A short time later, Sisi paid a visit to Djibouti, the first by an Egyptian president.
Deep under these nascent alliances with Horn of Africa states are Egypt’s fears concerning the Grand Ethiopian Renaissance Dam, analysts said.
Egypt had negotiated with Ethiopia and Sudan over the multibillion-dollar hydroelectric dam for over a decade, but with no satisfactory results.
Cairo says it wants to secure its Nile water flow by signing a legally binding deal with Addis Ababa over the filling and the operation of the dam.
The United States, the African Union and the UN Security Council have been involved in attempts to convince Ethiopia to sign the deal. Nevertheless, none of these players succeeded in achieving the Egyptian goal.
Cairo is now trying to get Ethiopia’s prime allies, including China, to put pressure on Addis Ababa to sign the deal.
Some analysts said Cairo essentially turned its back to the continent following an attempt on the life of Egyptian President Hosni Mubarak in Addis Ababa in 1995.
Mubarak had just landed in the Ethiopian capital to attend an African Union summit when gunmen opened fire on his motorcade. He narrowly escaped with his life, but stopped attending African Union summits until his overthrow in 2011. Mubarak died at 91 in 2020.
“Egypt’s absence from the continent was very costly to it,” Fahmi said. “This absence gave the chance for Egypt’s rivals to occupy its place at all economic and political levels.”
Sisi has been working to reverse this policy, having paid a huge number of visits to African capitals.
He is also bringing interest in Africa to the heart of the Egyptian capital, having turned Cairo into a mecca for Africans through a large number of trade and investment fairs and conferences.
Somalia has been at the center of this interest. The Horn of Africa nation is of special importance to Egypt, given the effect security conditions in it have on navigation in the Red Sea and consequently the Suez Canal, security analysts said.
“Security conditions in Somalia are a matter of deep concern for Egypt,” retired Egyptian army Maj. Gen. Nasr Salem told Al-Monitor. “These conditions have their effect on security in the Red Sea and the Suez Canal.”
The Suez Canal is viewed by Sisi’s administration as a present and future nerve center of the Egyptian economy.
Egypt is apparently also employing soft power through Al-Azhar, the Cairo-based mosque and university that is seen as the world’s highest seat of Sunni Islamic learning, to draw Somalia into its orbit.
The grand imam of Al-Azhar, Sheikh Ahmed al-Tayyeb, met Roble on Aug.17 and said Al-Azhar would offer whatever support needed by Somalia.
At present, 873 Somali students are enrolled in the various colleges of Al-Azhar University.

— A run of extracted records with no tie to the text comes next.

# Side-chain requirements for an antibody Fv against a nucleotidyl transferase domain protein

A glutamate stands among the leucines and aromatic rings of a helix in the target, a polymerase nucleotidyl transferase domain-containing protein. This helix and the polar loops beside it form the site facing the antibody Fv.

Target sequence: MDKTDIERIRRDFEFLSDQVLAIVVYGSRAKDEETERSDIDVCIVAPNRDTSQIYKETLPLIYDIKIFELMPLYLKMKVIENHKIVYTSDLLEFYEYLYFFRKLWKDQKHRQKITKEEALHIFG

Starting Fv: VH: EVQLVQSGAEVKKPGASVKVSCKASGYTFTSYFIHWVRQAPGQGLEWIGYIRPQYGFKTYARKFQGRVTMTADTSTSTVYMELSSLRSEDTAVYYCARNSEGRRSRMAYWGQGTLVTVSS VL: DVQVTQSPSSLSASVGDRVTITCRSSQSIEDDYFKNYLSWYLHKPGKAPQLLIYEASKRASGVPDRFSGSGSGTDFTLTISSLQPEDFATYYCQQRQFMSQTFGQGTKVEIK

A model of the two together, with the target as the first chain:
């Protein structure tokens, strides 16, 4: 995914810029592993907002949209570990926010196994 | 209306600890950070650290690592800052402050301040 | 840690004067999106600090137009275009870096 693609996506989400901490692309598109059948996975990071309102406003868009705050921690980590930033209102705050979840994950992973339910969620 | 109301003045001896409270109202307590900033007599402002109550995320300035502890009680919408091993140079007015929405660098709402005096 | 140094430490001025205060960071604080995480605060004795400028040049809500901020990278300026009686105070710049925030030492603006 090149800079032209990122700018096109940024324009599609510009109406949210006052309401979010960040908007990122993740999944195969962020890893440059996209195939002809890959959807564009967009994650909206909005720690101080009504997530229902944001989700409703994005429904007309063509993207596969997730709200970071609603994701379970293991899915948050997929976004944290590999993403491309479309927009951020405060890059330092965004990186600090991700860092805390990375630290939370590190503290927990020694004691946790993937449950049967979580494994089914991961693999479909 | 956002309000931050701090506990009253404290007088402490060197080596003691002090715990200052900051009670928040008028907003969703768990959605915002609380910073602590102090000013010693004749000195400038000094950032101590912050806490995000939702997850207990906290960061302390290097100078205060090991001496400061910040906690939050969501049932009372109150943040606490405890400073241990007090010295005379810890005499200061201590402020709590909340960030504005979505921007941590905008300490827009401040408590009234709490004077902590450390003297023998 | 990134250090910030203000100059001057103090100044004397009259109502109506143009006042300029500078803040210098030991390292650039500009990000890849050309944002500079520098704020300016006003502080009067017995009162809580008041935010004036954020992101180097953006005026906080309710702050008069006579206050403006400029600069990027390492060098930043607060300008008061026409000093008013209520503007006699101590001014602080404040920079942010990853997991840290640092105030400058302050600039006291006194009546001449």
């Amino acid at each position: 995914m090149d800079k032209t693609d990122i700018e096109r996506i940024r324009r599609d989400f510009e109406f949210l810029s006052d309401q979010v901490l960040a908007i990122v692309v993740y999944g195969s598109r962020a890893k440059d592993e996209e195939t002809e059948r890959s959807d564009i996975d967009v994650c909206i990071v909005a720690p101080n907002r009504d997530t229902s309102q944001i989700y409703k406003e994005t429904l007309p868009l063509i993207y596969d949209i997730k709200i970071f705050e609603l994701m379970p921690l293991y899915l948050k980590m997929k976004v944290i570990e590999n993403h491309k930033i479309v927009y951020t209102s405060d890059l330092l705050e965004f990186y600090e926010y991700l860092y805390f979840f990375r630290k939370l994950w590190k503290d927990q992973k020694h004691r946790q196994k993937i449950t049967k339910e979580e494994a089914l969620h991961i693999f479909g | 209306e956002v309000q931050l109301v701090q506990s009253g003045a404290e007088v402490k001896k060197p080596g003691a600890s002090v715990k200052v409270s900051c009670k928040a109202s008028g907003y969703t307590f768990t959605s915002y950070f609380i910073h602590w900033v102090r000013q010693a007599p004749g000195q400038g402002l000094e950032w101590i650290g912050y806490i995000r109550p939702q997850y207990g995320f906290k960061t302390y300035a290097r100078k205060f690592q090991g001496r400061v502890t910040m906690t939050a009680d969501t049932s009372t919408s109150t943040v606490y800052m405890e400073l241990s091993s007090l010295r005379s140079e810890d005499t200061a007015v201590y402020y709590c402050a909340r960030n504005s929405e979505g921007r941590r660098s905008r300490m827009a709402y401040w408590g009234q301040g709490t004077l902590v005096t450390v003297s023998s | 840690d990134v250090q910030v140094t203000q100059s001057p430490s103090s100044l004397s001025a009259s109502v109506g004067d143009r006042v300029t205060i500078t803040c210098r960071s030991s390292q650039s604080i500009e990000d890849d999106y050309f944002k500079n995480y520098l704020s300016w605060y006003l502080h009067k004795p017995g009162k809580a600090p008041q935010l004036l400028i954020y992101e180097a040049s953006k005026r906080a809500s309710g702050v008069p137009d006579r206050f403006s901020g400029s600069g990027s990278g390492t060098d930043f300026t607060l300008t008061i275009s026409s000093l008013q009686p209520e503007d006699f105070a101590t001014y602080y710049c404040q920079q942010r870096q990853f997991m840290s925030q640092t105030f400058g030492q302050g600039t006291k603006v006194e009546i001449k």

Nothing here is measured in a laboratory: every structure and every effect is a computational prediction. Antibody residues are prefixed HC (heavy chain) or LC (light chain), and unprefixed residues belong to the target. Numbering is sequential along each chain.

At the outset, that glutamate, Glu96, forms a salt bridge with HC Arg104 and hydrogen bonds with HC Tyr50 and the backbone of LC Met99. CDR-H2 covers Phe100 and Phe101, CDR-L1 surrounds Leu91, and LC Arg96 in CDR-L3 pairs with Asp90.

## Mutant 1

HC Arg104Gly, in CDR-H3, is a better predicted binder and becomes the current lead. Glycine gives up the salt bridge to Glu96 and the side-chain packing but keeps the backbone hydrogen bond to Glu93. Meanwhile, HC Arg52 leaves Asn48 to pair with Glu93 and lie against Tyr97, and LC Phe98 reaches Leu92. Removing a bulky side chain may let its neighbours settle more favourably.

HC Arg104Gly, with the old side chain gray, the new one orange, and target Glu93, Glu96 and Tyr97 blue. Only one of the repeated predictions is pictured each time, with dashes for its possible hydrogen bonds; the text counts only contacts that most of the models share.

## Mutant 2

Al-Azhar also sends aid and preachers to Somalia to spread its moderate brand of Islam in it.
The Egyptian prime minister told Roble that his government would consider raising scholarships offered Somali students at Egyptian universities to 400 annually, instead of 200 at present.

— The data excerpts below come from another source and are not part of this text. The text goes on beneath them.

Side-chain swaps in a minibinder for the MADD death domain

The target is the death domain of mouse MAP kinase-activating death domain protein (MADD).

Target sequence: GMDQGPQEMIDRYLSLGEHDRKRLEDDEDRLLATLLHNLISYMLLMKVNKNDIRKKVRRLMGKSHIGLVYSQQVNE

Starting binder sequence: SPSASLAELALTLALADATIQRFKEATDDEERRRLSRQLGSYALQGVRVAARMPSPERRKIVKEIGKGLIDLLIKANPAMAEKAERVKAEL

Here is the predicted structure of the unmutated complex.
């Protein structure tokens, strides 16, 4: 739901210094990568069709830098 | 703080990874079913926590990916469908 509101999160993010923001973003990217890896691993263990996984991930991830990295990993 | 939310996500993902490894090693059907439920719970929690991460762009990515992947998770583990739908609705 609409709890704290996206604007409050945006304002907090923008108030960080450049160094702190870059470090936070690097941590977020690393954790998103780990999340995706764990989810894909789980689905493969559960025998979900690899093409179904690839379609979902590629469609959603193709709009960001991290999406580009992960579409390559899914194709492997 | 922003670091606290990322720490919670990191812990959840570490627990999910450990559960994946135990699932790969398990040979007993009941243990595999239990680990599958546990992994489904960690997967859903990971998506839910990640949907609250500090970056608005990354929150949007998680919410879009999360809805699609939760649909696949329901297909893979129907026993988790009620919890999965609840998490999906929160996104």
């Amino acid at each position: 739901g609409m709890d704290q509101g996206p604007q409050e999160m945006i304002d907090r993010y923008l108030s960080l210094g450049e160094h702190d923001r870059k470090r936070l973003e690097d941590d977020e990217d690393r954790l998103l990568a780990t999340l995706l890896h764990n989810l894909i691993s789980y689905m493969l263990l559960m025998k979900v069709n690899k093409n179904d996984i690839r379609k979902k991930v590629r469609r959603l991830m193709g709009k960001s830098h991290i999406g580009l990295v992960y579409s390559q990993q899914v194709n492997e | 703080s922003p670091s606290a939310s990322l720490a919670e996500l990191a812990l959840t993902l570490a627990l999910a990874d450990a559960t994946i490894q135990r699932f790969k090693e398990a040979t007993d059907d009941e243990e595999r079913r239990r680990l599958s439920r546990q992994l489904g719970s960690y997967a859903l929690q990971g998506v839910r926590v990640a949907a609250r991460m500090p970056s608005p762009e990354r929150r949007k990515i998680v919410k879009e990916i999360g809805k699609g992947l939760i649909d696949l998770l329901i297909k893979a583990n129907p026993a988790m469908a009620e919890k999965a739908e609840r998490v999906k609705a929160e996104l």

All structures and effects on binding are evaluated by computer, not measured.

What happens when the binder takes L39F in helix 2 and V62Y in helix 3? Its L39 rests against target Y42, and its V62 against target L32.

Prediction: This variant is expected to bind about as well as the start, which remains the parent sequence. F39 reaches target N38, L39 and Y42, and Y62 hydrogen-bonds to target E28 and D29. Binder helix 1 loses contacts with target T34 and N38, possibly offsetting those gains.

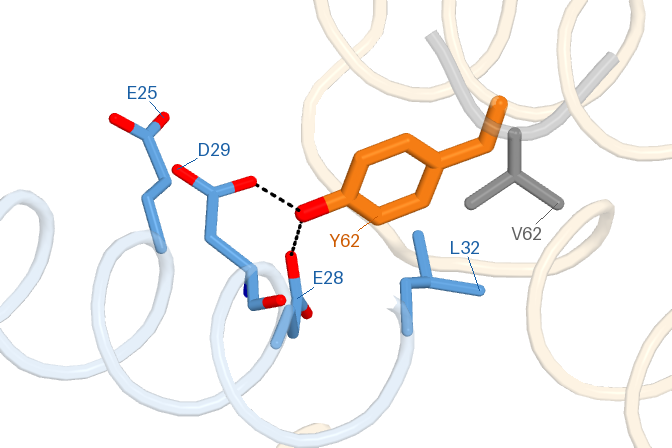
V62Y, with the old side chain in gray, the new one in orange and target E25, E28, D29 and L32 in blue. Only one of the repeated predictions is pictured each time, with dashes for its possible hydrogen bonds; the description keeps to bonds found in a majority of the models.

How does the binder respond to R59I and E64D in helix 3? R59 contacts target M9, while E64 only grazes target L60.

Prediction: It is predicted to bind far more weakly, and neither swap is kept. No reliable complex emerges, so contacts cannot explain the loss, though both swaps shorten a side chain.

Somalia also has specified a plot of land for the construction of an Egyptian embassy in Mogadishu. In February, Somalia appointed a new envoy to Cairo. Somalia’s previous ambassador to Egypt and the Arab League, Mohamed Wa’ays, died of COVID-19 in May 2020.
Still, the road to better relations between the two countries is far from an easy one, Somali analysts said. Egypt will face intense competition from regional rivals Qatar and Turkey as it tries to gain a foothold in Somalia.
Qatar and Turkey are investing heavily in the Horn of Africa state, including at the economic and security levels. “Both countries have presence in Somalia already, having offered Mogadishu a lot of support in the recent past,” Somali researcher Hudayfi Abdirahman told Al-Monitor.